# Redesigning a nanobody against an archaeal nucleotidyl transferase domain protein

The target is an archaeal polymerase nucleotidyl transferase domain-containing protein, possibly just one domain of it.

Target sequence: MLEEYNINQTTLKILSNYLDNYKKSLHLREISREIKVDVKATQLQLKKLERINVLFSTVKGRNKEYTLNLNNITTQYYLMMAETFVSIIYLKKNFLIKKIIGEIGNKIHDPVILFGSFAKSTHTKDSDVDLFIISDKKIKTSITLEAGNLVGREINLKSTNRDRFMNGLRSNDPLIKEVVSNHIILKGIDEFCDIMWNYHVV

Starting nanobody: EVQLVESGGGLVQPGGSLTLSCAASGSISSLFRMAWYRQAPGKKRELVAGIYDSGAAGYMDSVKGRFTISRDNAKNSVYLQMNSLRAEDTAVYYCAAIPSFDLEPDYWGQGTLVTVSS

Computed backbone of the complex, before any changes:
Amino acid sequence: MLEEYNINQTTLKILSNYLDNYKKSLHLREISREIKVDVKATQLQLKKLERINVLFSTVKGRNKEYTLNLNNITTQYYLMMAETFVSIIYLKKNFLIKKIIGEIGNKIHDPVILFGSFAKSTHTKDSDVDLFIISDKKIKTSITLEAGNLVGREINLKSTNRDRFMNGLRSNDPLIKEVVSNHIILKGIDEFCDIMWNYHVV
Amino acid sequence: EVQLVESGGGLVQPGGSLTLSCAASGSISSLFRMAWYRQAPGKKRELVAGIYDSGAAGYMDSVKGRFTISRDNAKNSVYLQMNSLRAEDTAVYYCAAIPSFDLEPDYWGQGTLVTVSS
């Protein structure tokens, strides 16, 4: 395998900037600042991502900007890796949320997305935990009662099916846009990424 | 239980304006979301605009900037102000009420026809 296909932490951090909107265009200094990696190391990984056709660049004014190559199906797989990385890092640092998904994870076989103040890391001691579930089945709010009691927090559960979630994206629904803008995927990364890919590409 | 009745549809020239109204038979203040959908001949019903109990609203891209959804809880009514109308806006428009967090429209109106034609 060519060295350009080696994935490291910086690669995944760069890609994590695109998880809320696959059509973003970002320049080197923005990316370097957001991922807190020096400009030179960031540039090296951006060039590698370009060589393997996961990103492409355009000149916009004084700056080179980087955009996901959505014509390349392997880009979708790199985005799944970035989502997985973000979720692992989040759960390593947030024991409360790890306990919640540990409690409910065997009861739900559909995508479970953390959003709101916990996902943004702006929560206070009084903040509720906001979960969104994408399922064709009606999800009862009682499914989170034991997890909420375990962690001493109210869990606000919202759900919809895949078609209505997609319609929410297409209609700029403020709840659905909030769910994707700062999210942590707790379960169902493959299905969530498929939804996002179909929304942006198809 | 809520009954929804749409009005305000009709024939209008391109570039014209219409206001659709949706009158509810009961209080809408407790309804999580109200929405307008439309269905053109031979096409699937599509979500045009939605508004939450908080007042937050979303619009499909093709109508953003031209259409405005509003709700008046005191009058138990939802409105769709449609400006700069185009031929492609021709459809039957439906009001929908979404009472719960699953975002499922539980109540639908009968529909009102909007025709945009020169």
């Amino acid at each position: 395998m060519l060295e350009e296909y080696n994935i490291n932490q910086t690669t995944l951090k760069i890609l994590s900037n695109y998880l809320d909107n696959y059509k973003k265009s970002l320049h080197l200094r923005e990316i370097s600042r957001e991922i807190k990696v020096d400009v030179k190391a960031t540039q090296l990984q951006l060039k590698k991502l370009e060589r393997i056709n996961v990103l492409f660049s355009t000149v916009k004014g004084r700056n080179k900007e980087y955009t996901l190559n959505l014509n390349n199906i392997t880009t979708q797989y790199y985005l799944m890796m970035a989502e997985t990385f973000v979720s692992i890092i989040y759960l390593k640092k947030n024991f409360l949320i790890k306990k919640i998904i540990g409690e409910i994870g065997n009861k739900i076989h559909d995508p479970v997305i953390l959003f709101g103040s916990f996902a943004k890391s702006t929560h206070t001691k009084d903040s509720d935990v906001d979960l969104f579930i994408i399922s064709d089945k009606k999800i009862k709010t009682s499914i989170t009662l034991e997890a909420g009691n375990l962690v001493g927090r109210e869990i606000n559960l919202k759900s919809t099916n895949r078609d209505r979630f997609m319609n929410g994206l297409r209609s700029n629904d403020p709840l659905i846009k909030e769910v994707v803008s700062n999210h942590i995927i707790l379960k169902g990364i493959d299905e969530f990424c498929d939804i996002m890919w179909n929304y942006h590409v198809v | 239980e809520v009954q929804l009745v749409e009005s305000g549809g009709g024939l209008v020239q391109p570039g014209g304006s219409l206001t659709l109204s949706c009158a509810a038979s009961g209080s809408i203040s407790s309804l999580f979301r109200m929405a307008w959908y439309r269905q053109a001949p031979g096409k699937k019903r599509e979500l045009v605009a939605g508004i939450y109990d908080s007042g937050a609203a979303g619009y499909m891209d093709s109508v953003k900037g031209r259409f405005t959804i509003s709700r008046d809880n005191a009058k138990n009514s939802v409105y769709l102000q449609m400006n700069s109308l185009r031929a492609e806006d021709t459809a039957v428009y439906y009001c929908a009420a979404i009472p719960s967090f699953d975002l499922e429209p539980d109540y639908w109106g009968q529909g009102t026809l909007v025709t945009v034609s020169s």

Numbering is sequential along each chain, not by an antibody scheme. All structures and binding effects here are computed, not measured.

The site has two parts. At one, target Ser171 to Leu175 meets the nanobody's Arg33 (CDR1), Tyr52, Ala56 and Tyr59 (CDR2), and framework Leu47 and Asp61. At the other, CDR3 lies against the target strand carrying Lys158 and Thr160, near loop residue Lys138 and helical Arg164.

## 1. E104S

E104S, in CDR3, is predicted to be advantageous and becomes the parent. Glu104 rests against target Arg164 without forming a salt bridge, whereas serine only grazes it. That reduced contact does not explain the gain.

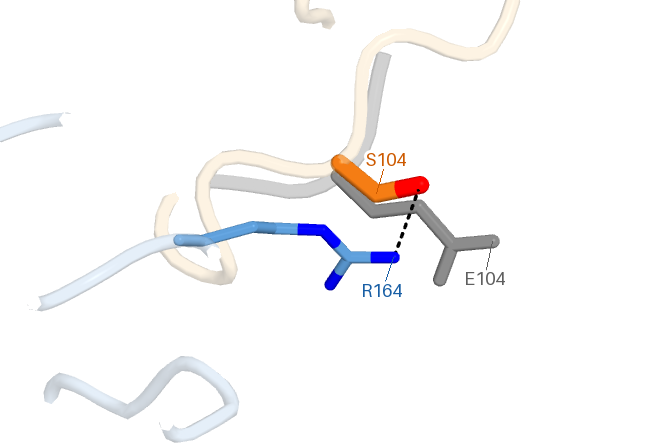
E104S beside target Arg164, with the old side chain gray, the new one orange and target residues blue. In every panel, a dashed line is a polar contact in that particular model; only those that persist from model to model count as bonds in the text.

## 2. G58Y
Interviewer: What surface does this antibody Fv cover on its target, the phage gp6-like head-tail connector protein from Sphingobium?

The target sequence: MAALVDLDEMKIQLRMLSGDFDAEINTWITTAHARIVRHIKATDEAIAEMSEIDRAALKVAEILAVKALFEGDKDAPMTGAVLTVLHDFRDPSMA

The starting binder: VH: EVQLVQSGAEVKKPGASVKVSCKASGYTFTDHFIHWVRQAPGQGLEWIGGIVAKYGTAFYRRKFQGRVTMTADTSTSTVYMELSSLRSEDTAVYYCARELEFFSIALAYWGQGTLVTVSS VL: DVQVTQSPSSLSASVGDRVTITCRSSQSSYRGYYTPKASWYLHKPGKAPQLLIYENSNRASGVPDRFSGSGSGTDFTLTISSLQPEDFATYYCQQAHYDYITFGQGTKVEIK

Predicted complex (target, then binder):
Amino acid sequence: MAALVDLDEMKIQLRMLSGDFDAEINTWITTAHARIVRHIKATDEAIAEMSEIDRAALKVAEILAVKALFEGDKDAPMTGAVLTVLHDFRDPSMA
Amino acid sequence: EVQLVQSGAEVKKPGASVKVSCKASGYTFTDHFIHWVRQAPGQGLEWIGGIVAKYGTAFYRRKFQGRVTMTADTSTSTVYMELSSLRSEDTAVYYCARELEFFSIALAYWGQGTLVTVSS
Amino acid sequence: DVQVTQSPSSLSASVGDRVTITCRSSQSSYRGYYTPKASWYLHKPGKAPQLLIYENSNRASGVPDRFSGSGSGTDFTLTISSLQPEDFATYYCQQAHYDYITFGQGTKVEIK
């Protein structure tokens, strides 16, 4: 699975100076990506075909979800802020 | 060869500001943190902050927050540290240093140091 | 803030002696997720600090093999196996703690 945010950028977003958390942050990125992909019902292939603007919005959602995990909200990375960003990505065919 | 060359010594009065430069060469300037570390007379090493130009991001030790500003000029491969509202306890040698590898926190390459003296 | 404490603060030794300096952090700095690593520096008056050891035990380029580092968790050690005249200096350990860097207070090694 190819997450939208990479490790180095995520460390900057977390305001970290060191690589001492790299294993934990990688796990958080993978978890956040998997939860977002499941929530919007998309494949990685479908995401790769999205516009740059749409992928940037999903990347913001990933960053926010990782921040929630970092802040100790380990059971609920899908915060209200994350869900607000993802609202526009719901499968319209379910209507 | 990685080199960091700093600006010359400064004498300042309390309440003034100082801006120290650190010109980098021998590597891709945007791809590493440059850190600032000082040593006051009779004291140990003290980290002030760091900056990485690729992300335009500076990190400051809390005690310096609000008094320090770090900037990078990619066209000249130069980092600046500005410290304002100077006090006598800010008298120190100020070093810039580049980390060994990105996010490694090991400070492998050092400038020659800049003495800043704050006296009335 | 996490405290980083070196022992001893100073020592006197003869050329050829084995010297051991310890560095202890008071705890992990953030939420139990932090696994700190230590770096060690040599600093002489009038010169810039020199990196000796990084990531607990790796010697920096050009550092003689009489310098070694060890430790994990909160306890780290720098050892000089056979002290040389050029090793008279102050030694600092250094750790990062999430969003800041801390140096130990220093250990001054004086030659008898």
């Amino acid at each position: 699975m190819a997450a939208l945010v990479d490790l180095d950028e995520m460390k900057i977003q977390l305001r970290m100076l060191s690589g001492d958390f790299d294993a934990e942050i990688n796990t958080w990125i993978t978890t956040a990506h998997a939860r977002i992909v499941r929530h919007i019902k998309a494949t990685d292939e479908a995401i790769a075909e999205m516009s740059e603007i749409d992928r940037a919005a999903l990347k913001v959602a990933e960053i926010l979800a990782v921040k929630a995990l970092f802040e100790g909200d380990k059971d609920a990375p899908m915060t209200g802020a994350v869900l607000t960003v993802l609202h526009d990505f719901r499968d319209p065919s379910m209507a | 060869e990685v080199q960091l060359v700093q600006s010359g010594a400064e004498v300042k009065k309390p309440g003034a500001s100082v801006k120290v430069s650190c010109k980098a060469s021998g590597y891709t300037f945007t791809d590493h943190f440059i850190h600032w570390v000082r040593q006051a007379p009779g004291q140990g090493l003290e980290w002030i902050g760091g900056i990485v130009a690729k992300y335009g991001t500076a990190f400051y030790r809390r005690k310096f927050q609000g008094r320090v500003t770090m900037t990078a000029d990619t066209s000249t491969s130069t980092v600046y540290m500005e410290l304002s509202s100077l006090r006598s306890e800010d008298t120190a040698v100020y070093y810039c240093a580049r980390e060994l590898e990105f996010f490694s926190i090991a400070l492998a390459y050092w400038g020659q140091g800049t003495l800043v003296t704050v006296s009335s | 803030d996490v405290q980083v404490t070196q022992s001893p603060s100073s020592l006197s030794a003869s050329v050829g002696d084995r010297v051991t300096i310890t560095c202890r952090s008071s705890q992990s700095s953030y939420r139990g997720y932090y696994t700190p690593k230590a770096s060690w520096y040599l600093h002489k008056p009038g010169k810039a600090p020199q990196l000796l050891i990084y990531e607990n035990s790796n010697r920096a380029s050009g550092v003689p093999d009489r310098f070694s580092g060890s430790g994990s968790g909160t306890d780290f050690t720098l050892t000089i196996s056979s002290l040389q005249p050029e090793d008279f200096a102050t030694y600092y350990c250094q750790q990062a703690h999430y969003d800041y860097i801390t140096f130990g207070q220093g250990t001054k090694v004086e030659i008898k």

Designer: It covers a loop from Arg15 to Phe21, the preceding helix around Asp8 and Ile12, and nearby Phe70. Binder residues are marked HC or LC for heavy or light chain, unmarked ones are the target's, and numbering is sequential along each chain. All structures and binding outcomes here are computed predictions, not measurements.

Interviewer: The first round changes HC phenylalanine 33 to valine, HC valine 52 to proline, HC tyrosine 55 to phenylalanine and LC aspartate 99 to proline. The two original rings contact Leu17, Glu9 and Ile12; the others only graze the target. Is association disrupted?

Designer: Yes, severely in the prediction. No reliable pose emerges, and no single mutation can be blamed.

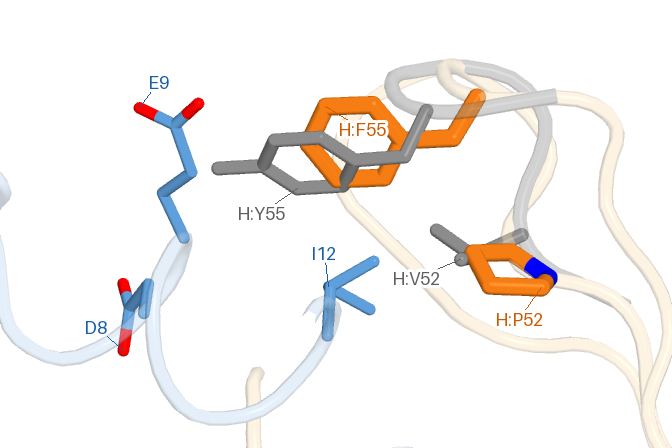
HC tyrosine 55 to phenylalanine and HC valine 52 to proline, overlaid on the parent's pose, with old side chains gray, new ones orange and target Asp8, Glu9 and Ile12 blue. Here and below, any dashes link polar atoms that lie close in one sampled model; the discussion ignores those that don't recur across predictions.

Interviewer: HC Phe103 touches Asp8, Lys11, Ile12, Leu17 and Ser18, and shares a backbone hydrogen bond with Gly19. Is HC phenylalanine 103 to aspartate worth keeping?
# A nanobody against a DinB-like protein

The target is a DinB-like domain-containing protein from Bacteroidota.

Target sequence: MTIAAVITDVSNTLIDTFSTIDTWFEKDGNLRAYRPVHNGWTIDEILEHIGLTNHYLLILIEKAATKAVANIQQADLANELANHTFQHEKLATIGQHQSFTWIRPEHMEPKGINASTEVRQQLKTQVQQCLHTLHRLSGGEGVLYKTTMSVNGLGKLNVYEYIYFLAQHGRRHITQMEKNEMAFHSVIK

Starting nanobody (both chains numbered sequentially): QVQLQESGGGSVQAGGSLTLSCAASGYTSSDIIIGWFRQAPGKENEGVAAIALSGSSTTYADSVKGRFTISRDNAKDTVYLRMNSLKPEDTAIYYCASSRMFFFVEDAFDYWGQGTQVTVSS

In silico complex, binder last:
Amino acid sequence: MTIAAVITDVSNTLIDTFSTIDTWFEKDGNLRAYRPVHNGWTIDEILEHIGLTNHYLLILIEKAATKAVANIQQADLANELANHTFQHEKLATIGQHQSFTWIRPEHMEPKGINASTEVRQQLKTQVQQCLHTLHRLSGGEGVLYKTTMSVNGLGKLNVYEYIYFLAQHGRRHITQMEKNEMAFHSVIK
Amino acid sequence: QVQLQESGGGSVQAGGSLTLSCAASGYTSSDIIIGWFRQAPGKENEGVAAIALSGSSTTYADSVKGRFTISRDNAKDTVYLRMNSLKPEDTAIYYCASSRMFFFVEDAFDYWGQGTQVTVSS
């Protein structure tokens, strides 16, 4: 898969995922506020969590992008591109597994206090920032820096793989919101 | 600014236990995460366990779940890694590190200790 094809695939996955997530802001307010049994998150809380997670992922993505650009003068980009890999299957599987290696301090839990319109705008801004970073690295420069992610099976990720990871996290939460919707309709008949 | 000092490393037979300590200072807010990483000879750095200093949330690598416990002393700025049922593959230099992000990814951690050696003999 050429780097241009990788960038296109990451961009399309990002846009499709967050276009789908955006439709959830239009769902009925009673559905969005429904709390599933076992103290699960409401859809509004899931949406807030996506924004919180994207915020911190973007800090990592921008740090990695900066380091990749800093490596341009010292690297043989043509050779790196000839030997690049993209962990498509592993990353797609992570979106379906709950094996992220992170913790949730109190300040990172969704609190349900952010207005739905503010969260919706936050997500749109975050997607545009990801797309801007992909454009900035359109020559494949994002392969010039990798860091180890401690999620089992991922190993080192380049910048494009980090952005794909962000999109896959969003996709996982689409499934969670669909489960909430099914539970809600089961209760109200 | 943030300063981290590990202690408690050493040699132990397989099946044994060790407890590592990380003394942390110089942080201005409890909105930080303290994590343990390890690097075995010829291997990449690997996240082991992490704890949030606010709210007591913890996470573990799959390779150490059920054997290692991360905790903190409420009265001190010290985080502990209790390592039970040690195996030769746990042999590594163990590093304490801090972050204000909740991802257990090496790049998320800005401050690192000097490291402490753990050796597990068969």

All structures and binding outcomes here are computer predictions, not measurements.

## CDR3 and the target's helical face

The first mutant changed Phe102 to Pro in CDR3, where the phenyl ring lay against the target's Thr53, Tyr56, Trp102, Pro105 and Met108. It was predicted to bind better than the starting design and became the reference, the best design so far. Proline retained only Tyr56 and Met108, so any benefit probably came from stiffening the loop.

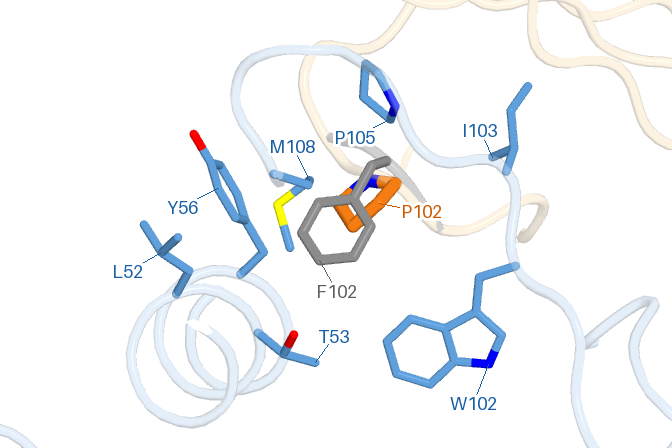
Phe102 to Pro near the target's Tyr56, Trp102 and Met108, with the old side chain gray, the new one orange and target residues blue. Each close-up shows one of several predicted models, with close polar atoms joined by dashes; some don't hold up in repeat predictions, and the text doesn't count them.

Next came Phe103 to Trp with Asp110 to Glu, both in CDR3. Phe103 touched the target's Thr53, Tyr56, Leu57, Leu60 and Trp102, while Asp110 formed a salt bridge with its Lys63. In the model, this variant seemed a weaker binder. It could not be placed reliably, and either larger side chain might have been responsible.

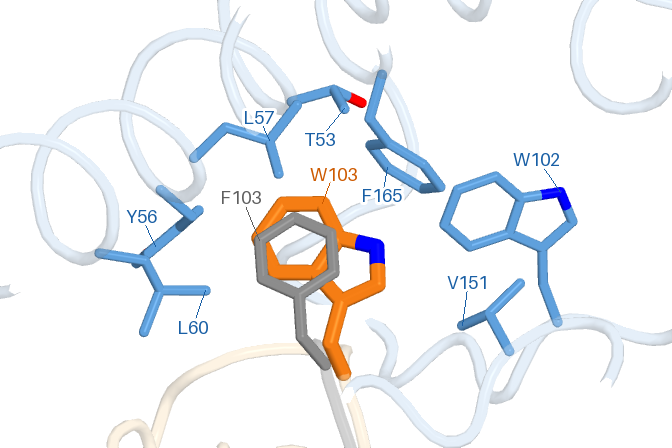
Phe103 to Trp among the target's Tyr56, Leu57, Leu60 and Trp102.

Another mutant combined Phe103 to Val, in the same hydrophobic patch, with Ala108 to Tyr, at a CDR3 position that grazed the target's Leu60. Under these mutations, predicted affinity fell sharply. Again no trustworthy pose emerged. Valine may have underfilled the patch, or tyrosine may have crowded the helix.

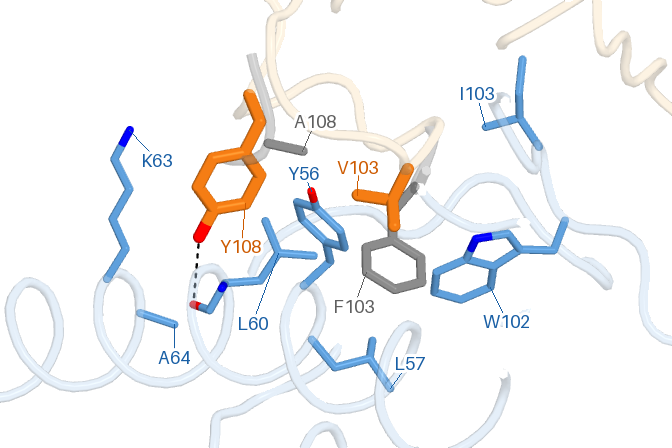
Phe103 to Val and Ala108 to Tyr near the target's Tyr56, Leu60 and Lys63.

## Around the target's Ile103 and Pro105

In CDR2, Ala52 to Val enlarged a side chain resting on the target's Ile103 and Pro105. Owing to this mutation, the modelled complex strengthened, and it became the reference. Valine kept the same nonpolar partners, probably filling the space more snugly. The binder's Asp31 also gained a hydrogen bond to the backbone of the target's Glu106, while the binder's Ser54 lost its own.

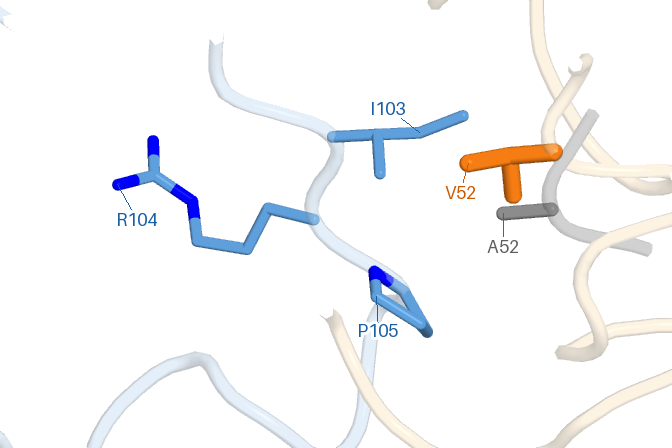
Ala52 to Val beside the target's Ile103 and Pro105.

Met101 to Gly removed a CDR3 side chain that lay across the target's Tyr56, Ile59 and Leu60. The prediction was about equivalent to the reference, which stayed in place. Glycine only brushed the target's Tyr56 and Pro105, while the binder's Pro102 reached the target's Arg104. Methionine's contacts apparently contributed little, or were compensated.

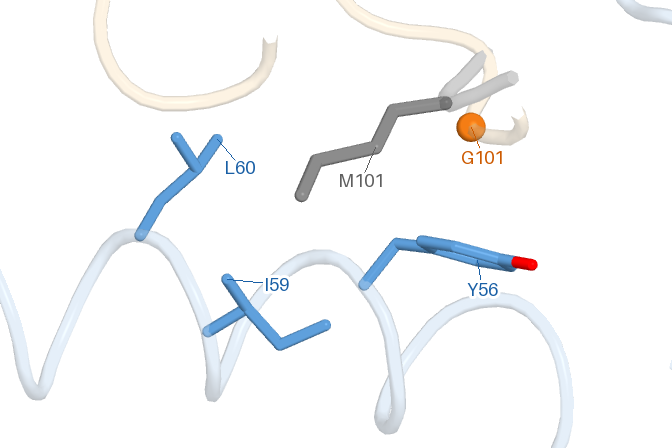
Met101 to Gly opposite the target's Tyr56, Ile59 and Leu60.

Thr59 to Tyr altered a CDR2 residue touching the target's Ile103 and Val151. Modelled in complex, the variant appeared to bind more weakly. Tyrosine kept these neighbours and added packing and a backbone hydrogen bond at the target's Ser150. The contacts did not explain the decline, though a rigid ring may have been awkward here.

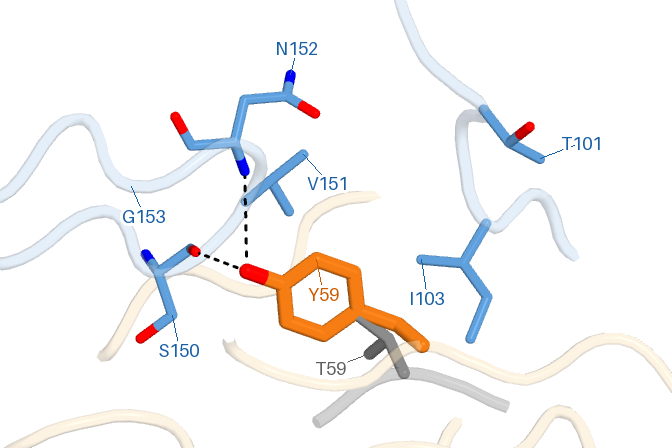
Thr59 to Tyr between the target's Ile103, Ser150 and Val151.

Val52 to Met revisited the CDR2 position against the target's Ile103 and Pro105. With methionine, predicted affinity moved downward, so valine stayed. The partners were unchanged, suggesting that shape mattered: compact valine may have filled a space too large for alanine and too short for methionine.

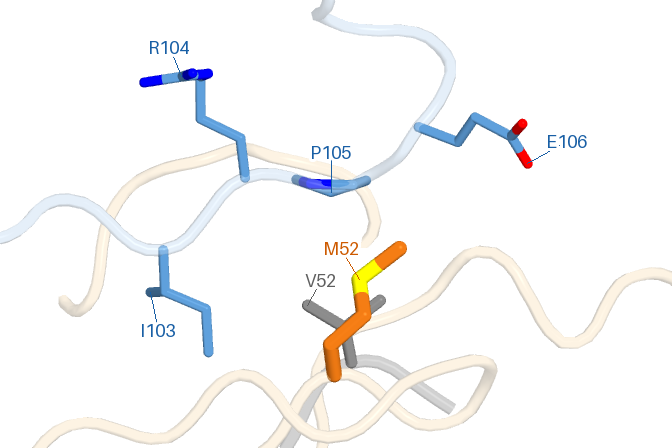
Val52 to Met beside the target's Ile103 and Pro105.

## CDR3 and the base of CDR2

....................

◆ **Task instructions**:
The answer is the lines above from the one with "Another mutant combined" to the one with "Met101 to Gly opposite", set down exactly, with no pictures.

◆ **Reply to the exercise**:
Another mutant combined Phe103 to Val, in the same hydrophobic patch, with Ala108 to Tyr, at a CDR3 position that grazed the target's Leu60. Under these mutations, predicted affinity fell sharply. Again no trustworthy pose emerged. Valine may have underfilled the patch, or tyrosine may have crowded the helix.

Phe103 to Val and Ala108 to Tyr near the target's Tyr56, Leu60 and Lys63.

## Around the target's Ile103 and Pro105

In CDR2, Ala52 to Val enlarged a side chain resting on the target's Ile103 and Pro105. Owing to this mutation, the modelled complex strengthened, and it became the reference. Valine kept the same nonpolar partners, probably filling the space more snugly. The binder's Asp31 also gained a hydrogen bond to the backbone of the target's Glu106, while the binder's Ser54 lost its own.

Ala52 to Val beside the target's Ile103 and Pro105.

Met101 to Gly removed a CDR3 side chain that lay across the target's Tyr56, Ile59 and Leu60. The prediction was about equivalent to the reference, which stayed in place. Glycine only brushed the target's Tyr56 and Pro105, while the binder's Pro102 reached the target's Arg104. Methionine's contacts apparently contributed little, or were compensated.

Met101 to Gly opposite the target's Tyr56, Ile59 and Leu60.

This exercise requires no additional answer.